Le coach écoutait attentivement, sans l'interrompre. Il laissait l'émotion s'exprimer, la pièce emplie du silence respectueux de la compréhension. Robert se sentait fatigué, cette fatigue qui n'est pas physique mais celle de l'âme, une lassitude de combattre sans fin ces vagues de chagrin. Ses objectifs de vie étaient en suspens, comme mis sous cloche le jour de la disparition d'Élise. Il aspirait à les dépoussiérer, à les remettre en mouvement, mais la simple idée de les toucher ranimait une culpabilité sourde.
« Ces images, ces sons, » reprit le coach d'une voix calme, « ils sont si vifs, si intenses, n'est-ce pas ? Comme si elle était là, à chaque instant, dans votre esprit. »
Robert acquiesça, les yeux toujours mi-clos, les images se superposant à la réalité, floutant les contours de la pièce.
« Oui. C'est… c'est une torture douce. Je ne veux pas qu'elle parte, mais je ne peux plus vivre comme ça. C'est comme si j'étais dans une bulle, et chaque fois que j'essaie d'en sortir, ces souvenirs me tirent en arrière. »

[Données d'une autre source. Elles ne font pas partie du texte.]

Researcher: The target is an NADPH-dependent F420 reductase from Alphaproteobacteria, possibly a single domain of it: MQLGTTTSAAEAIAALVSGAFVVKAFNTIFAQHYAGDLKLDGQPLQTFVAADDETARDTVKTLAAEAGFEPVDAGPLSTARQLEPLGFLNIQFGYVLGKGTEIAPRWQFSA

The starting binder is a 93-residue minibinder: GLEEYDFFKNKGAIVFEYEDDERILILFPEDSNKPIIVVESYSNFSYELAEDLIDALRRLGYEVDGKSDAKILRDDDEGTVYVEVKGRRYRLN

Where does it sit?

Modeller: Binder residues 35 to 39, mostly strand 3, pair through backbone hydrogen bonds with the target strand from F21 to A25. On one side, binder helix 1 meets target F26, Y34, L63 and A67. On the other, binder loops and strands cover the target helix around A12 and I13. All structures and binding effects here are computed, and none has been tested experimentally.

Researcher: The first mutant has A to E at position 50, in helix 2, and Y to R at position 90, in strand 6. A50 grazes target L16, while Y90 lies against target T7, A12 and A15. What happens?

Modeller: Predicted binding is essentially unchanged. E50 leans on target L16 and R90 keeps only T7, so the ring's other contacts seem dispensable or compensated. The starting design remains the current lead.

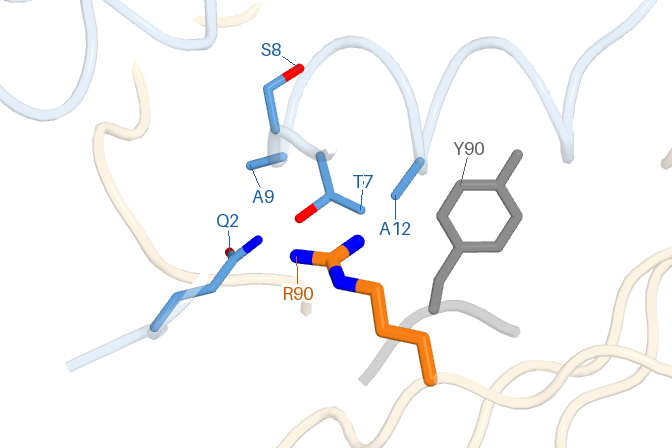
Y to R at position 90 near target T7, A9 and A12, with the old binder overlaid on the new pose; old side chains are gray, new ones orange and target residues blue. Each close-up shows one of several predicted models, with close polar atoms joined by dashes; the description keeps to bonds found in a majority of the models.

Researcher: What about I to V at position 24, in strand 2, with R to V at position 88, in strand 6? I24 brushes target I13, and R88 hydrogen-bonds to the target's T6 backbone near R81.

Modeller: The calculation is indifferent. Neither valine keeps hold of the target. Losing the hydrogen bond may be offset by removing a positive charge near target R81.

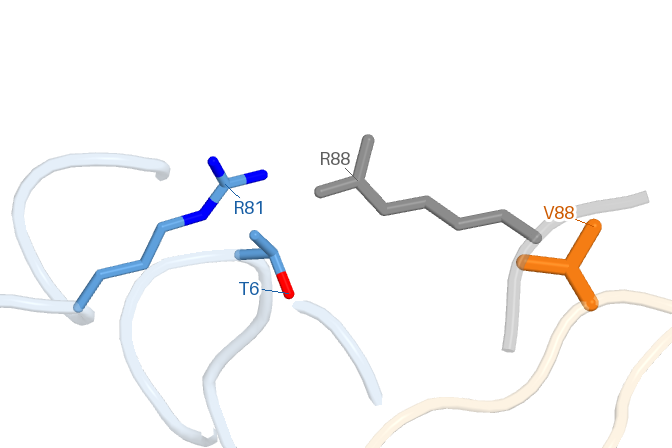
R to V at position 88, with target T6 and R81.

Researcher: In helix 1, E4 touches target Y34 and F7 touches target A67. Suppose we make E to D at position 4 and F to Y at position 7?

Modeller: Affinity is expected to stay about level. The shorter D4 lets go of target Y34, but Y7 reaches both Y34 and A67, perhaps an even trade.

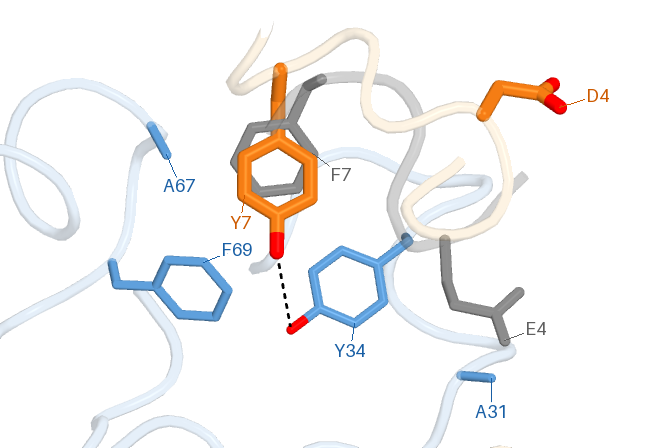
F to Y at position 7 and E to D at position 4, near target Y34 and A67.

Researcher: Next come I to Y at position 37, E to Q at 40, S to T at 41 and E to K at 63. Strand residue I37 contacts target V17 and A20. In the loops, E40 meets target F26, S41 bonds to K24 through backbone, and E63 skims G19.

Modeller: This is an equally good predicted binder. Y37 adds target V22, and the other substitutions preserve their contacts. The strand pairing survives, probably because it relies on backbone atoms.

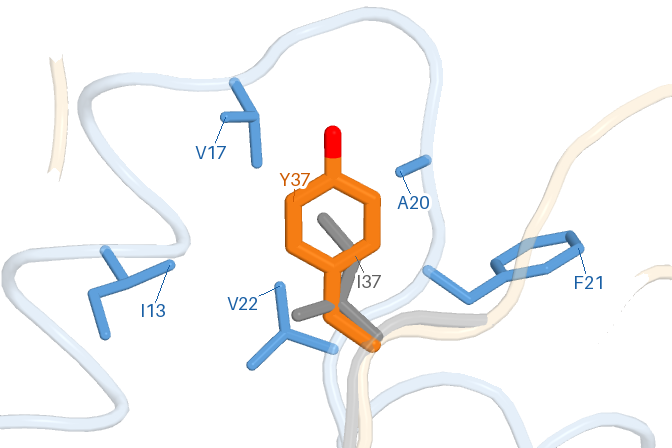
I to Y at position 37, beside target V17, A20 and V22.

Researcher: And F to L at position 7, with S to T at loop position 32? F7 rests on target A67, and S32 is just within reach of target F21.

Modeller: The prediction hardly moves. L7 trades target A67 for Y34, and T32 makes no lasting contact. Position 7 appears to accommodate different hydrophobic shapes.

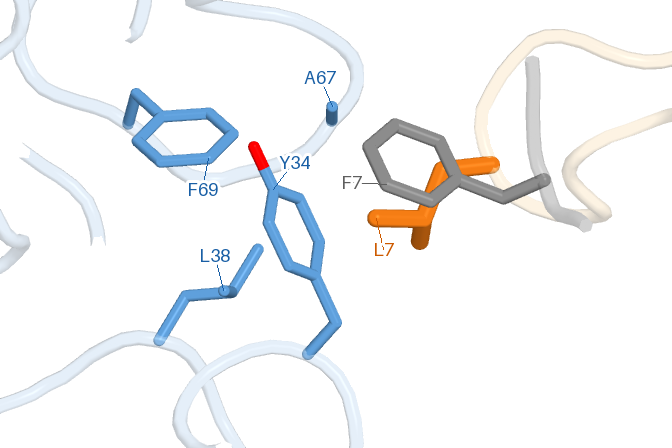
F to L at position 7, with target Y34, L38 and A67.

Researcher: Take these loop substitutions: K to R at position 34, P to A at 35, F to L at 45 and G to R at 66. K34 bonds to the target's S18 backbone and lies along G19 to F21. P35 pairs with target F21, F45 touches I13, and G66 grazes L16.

Il y avait un mélange de chagrin et d'une étrange résignation dans sa voix, l'habitude d'une douleur devenue presque une compagne. Le coach savait que le travail serait délicat. Il ne s'agissait pas d'effacer, mais de transformer. ''Le brouillage'' serait l'outil pour dissocier l'intensité émotionnelle de ces précieux souvenirs, une technique magnifique qui permet de modifier ce que l'on ressent. Pour faire très simple, imaginez que sur une échelle de 1 à 10, vos émotions soient actuellement à 9 ou 10. Le brouillage vous permettrez de faire baisser cette intensité. La résolution n'était pas l'oubli, mais la capacité de se souvenir sans que la douleur ne paralyse. Le chemin serait long, mais une première étape venait d'être franchie : Robert avait enfin nommé son fardeau, et il était prêt à le déposer.